◆ Instructions for the task
Every line containing the string "first" should be returned from the records.

◆ Data records
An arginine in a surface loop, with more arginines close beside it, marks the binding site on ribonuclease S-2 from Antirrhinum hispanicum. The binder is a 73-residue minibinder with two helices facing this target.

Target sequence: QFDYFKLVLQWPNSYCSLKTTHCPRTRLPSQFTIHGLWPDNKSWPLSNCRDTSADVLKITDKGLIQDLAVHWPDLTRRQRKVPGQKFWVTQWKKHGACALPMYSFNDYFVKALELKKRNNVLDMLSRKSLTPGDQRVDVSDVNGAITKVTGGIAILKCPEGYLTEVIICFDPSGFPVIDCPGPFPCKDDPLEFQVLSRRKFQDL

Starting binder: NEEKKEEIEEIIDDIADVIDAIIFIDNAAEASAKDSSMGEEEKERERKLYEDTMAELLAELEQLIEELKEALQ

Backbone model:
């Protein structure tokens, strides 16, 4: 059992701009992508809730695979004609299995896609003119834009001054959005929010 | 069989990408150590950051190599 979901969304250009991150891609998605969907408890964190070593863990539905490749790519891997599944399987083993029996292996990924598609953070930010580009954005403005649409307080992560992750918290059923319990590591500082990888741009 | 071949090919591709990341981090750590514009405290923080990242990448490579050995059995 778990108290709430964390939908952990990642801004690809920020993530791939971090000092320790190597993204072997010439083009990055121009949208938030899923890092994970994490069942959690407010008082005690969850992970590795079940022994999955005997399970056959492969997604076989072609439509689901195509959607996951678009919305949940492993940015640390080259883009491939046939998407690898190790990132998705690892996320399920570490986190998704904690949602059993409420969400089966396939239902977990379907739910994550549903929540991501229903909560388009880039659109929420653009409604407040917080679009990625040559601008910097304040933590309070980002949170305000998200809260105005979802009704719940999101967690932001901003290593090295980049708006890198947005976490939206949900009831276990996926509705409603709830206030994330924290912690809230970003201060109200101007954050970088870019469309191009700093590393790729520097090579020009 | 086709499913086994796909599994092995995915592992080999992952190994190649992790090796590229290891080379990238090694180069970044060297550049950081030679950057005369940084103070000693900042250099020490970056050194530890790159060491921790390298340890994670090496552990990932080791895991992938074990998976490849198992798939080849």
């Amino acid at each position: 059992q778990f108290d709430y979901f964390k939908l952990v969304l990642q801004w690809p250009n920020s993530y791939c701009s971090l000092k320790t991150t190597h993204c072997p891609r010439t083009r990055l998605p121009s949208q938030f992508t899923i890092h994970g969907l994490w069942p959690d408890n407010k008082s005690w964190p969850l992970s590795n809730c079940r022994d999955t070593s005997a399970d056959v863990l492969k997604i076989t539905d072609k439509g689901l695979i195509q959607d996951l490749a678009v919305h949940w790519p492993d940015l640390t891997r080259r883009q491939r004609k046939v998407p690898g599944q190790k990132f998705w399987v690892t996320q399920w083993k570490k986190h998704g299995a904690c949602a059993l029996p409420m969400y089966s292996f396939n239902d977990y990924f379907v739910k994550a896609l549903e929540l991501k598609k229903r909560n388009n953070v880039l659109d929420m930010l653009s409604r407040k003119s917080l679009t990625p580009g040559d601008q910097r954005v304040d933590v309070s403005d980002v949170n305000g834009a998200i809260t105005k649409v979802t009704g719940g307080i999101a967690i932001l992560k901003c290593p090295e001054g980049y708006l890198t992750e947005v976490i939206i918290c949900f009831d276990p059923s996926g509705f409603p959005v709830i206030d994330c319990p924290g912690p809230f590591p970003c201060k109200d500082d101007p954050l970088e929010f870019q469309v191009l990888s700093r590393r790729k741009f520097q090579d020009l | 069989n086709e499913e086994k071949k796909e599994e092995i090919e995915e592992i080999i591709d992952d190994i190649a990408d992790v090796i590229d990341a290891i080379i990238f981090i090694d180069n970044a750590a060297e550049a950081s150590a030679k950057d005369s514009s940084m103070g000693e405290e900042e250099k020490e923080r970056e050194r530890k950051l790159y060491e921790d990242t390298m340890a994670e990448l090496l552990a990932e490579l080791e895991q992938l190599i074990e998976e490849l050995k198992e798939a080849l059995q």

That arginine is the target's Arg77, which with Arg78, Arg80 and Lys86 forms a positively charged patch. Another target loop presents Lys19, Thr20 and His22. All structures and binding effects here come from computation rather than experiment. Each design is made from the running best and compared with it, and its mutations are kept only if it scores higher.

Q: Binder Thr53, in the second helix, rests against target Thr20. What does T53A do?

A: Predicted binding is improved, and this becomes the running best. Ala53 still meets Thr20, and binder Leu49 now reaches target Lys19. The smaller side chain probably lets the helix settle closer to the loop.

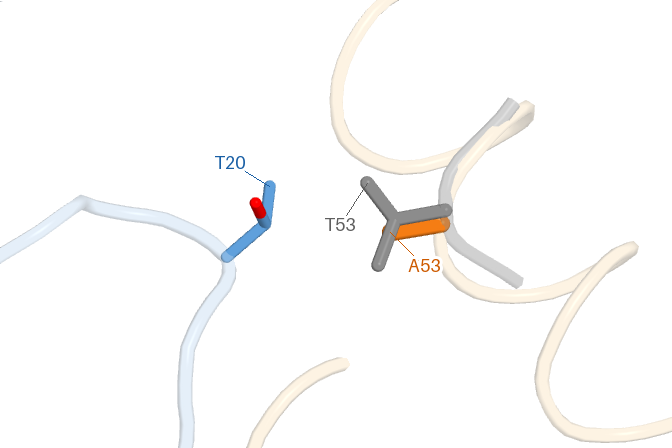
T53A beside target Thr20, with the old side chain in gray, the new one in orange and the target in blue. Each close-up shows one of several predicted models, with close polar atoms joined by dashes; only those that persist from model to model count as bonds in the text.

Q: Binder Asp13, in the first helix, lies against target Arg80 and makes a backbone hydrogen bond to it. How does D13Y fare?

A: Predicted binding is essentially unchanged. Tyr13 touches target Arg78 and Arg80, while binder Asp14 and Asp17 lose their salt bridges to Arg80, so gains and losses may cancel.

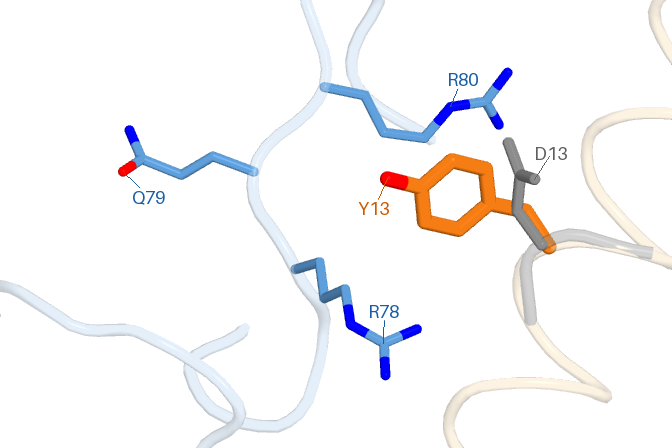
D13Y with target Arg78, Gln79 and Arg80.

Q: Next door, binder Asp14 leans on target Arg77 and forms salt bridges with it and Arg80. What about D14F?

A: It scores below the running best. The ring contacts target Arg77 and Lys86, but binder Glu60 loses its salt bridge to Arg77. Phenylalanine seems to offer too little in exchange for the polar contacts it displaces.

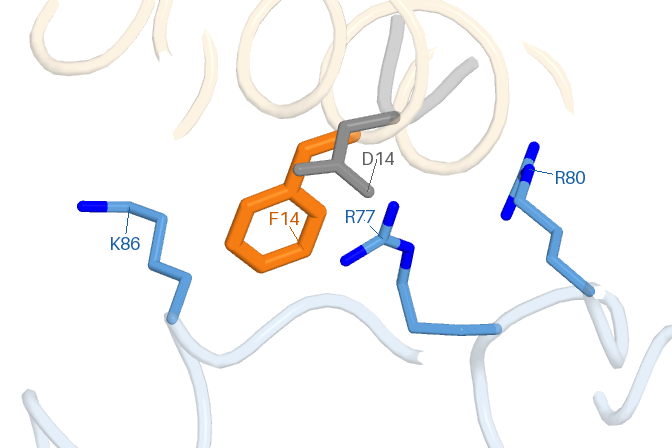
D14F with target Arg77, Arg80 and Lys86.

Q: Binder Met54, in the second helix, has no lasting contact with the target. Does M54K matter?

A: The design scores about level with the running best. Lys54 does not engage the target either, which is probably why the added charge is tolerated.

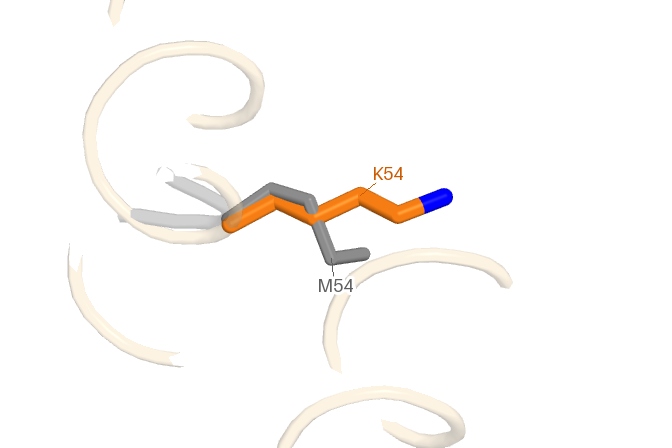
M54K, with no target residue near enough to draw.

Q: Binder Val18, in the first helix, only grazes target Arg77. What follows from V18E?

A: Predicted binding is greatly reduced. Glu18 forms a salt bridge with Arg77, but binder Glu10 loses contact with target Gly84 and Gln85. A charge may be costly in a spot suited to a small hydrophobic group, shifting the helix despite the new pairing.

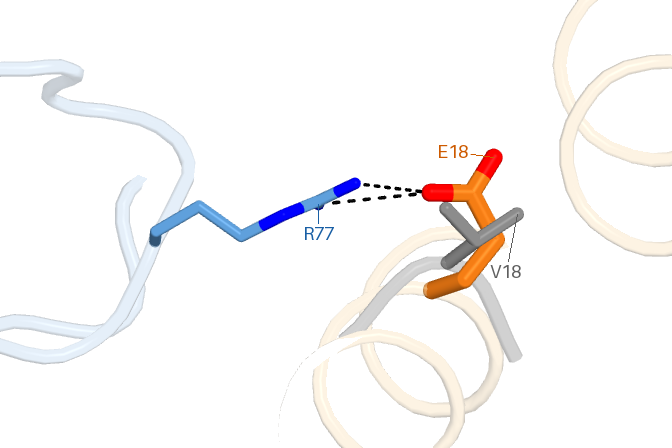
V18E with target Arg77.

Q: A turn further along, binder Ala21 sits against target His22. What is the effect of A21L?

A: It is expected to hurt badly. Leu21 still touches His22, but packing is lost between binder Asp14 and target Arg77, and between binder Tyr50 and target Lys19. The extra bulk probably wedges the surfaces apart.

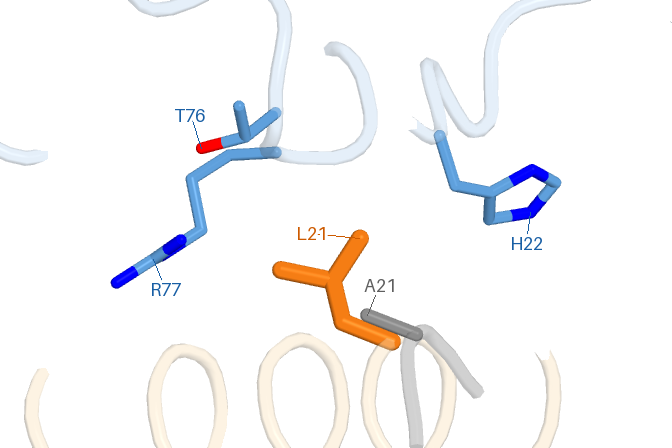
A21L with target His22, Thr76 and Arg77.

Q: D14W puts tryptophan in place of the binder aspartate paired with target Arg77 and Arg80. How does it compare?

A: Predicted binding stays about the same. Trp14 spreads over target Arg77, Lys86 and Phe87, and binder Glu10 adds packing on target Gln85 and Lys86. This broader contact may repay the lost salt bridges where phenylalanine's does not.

◆ Exercise answer
Q: Binder Asp13, in the first helix, lies against target Arg80 and makes a backbone hydrogen bond to it. How does D13Y fare?
Q: Binder Val18, in the first helix, only grazes target Arg77. What follows from V18E?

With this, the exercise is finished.